Consider too, the “throwaway”
mentality of modern existence. Fixing appliances has become a questionable
effort. The most important and costly input for cornflakes is not corn, but
figuring out how to get the consumer to pick your flakes instead of your
competitors’. Our indignation at these violations of our value system is
sharply at odds with the rest of the world.
The astonishing wealth of the
US allows lifestyles filled with what would have been deemed waste fifty years
before. Those years were when my parents were forming my value system.
Consequently, all the rules I was taught about what is valuable need some
scrutiny. Saving broken machinery because “it’s a good piece of steel” doesn’t
add much to my bottom line unless steel is relatively expensive. Spending time
recovering and storing all manner of seemingly useful stuff makes sense only if
your time is relatively valueless. I think unexploited time, not our inventory,
could be our most valuable asset.
These facts have forced me to
adopt a new principle that I use as a background for my business decisions: Stuff is cheap, people are expensive. I
chant that to myself several times a week, like I used to mumble “don’t let
them take the baseline” during basketball practice. My goal is to stop being
surprised by the world’s new value system.

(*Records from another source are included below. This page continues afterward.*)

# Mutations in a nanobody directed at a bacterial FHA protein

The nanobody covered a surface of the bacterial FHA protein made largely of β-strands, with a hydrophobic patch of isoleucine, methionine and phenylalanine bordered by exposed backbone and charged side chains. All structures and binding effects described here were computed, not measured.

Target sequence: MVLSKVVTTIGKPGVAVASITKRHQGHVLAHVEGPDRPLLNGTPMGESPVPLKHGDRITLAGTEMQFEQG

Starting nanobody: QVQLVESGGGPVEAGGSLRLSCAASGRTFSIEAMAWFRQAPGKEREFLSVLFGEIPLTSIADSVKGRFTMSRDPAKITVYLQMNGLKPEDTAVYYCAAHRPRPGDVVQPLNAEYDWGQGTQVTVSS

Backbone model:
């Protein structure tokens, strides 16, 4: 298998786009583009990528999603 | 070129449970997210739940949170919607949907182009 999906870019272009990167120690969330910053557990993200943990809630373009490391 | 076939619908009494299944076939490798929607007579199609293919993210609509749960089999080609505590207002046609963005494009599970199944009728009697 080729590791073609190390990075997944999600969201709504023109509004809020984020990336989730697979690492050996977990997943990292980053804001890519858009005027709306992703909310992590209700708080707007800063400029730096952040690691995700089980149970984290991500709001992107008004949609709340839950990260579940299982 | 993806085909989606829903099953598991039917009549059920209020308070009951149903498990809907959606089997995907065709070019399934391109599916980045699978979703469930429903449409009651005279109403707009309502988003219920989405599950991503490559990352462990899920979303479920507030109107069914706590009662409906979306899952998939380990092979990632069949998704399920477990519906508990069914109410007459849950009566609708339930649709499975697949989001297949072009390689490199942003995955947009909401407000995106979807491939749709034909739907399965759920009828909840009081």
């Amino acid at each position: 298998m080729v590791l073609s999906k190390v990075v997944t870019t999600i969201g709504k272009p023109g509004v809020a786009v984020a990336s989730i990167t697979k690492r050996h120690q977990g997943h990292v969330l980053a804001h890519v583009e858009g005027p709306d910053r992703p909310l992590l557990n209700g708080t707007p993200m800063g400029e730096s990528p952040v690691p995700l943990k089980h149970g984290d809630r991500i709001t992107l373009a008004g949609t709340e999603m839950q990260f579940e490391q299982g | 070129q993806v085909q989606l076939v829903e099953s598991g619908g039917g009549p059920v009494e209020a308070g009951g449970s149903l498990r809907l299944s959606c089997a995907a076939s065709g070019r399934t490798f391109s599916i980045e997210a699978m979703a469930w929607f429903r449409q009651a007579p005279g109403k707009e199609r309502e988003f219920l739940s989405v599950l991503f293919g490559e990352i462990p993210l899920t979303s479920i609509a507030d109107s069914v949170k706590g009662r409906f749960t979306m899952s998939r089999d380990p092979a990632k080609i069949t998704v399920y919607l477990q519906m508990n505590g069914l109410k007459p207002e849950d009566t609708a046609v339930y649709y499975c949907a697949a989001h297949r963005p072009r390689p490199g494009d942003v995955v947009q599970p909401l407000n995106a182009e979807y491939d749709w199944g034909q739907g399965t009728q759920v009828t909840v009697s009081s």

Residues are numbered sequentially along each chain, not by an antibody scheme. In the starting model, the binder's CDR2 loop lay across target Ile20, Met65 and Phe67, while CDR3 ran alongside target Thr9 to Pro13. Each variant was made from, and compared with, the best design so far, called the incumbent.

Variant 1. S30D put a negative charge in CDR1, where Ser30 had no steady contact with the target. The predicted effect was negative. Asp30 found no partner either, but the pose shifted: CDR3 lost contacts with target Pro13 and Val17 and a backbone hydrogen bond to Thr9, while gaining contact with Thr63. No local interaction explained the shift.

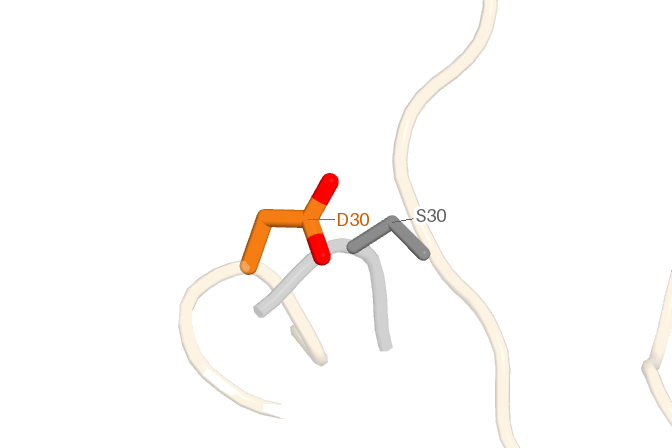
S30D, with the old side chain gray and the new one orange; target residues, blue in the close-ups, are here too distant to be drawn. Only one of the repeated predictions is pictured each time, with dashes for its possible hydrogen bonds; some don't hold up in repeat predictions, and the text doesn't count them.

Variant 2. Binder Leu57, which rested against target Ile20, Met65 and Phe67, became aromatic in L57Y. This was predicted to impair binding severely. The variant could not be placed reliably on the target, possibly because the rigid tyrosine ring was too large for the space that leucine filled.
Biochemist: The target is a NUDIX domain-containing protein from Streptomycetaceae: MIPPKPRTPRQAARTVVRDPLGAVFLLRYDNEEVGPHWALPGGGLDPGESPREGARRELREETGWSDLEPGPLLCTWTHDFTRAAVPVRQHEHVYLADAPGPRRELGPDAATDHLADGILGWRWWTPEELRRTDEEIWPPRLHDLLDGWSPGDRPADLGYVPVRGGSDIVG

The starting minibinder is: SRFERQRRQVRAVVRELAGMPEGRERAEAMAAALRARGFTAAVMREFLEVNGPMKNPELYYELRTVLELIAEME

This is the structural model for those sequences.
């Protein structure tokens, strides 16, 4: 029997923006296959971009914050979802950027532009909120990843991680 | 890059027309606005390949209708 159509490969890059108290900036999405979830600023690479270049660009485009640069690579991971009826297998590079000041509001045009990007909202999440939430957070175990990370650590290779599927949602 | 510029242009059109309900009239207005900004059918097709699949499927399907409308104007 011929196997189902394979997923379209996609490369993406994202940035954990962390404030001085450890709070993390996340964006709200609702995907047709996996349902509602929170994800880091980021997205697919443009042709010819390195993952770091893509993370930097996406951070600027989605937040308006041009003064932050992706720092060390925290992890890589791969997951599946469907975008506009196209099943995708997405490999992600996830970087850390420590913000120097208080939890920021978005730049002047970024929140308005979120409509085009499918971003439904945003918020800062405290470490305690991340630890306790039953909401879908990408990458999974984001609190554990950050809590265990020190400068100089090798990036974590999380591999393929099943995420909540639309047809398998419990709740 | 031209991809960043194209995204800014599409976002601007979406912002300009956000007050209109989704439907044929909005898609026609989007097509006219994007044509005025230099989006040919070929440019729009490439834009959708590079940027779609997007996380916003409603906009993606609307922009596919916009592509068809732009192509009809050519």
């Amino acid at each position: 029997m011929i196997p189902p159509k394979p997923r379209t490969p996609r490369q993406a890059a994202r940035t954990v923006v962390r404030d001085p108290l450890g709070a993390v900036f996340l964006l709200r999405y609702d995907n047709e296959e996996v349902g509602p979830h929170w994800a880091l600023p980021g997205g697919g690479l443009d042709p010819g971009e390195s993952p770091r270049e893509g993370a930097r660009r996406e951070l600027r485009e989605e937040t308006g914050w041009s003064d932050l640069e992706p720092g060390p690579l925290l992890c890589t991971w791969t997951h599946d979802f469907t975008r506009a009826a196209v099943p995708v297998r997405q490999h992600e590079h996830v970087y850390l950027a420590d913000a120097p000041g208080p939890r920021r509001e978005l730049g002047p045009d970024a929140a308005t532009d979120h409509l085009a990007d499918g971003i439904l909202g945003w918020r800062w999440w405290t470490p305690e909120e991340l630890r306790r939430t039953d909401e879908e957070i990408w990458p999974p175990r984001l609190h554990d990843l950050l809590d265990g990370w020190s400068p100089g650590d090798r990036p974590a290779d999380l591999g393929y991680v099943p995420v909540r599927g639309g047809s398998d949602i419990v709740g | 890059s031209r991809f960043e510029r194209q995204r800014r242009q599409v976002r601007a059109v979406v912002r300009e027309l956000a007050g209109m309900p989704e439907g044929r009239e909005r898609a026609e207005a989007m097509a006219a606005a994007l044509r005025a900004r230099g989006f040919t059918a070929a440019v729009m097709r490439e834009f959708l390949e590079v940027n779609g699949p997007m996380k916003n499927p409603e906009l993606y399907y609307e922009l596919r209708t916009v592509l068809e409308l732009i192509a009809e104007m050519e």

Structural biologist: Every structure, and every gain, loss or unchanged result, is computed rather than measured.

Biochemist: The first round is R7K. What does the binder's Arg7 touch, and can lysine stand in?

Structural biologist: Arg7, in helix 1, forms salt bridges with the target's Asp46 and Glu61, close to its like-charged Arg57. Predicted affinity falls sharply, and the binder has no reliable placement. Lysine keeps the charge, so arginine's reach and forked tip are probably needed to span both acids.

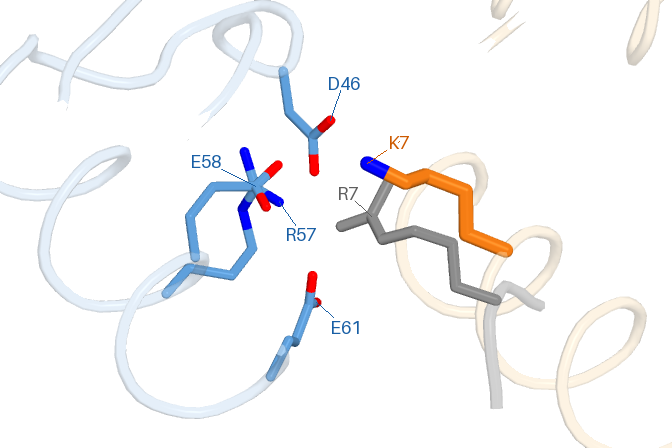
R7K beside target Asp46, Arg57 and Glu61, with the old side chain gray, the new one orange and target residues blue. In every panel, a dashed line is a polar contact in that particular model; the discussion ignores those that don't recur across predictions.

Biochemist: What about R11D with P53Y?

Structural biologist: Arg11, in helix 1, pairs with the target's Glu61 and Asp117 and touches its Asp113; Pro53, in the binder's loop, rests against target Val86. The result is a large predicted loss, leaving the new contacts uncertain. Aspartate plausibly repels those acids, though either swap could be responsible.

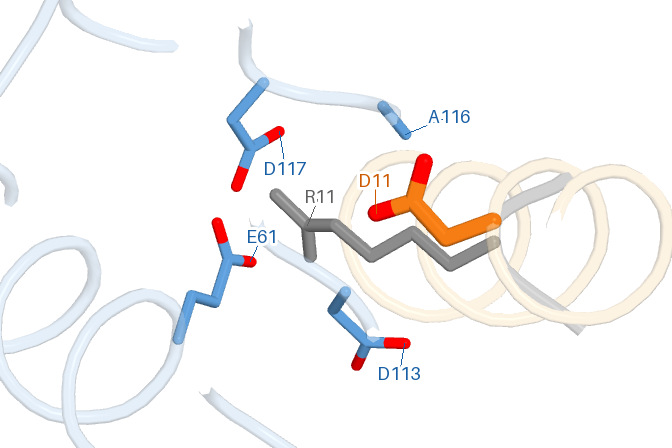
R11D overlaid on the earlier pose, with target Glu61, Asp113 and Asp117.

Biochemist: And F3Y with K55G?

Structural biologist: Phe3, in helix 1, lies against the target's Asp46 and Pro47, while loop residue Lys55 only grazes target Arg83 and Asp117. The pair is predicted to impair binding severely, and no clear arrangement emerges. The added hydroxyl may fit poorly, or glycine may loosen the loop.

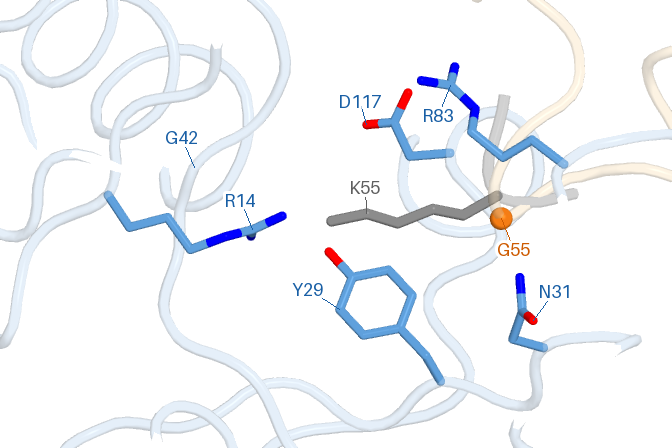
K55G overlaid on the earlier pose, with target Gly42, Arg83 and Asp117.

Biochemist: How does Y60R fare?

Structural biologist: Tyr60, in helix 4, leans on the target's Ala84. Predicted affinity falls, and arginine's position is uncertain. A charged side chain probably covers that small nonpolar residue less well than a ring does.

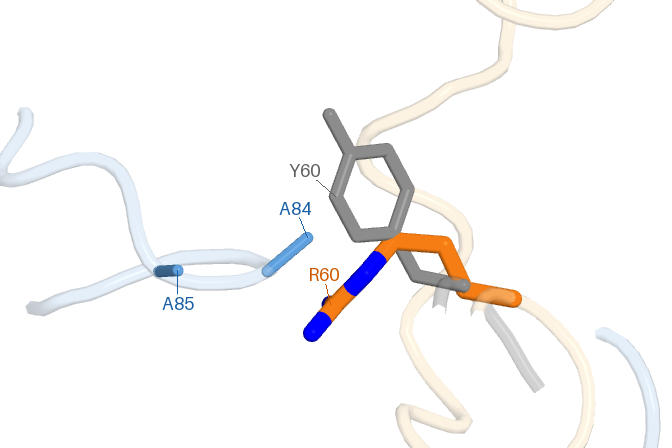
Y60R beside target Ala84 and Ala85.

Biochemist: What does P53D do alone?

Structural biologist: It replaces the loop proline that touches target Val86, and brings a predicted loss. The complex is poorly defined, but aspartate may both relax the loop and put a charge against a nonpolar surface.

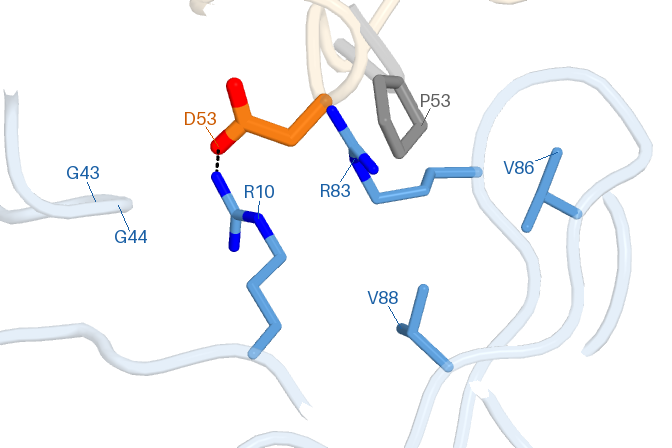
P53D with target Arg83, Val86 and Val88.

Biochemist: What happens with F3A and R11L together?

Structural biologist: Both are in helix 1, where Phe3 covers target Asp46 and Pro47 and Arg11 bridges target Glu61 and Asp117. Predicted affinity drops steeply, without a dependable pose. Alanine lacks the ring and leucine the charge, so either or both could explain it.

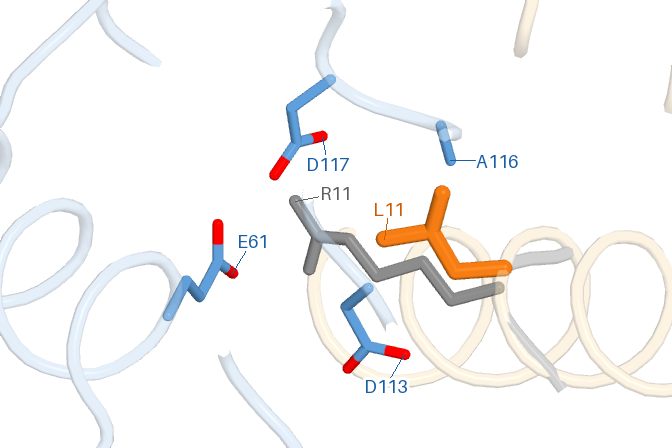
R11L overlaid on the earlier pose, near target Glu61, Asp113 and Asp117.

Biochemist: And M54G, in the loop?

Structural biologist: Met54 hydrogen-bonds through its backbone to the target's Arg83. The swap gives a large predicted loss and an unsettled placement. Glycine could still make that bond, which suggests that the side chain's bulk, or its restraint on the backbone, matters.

The hard part is overriding
my longstanding economic prejudices. For instance, if I want to grow stuff for
a living, I plan on doing it as cheaply as possible – instead of wishfully
hoping for increasing prices. Secondly, any time I can decrease the amount of
services I buy – fix my own computer, calculate my own taxes, do my own wiring
– I can save serious bucks. Third, I am developing services I can sell or
incorporate into my output.
Consequently, my life is
changing. Marketing often takes precedence over production. Mastering new
skills can be more important than saving inputs. In fact, several enjoyable
jobs that used to yield big returns no longer do so – like tillage. At the same
time, wading through information streams, grappling with confusing crop
insurance programs, or tracking down dollar flows can yield “bankable” results.
This economic philosophy
means education and the ability to keep
learning may be our most necessary tool in the future. I look at time as
well as acres as a predictor of income generation. Most difficult, I am
changing my pack-rat lifestyle. Throwing away much of my hoard keeps me from
seeing wealth where none actually exists.
My new goal: Become an
expensive person who can prosper selling cheap “stuff”.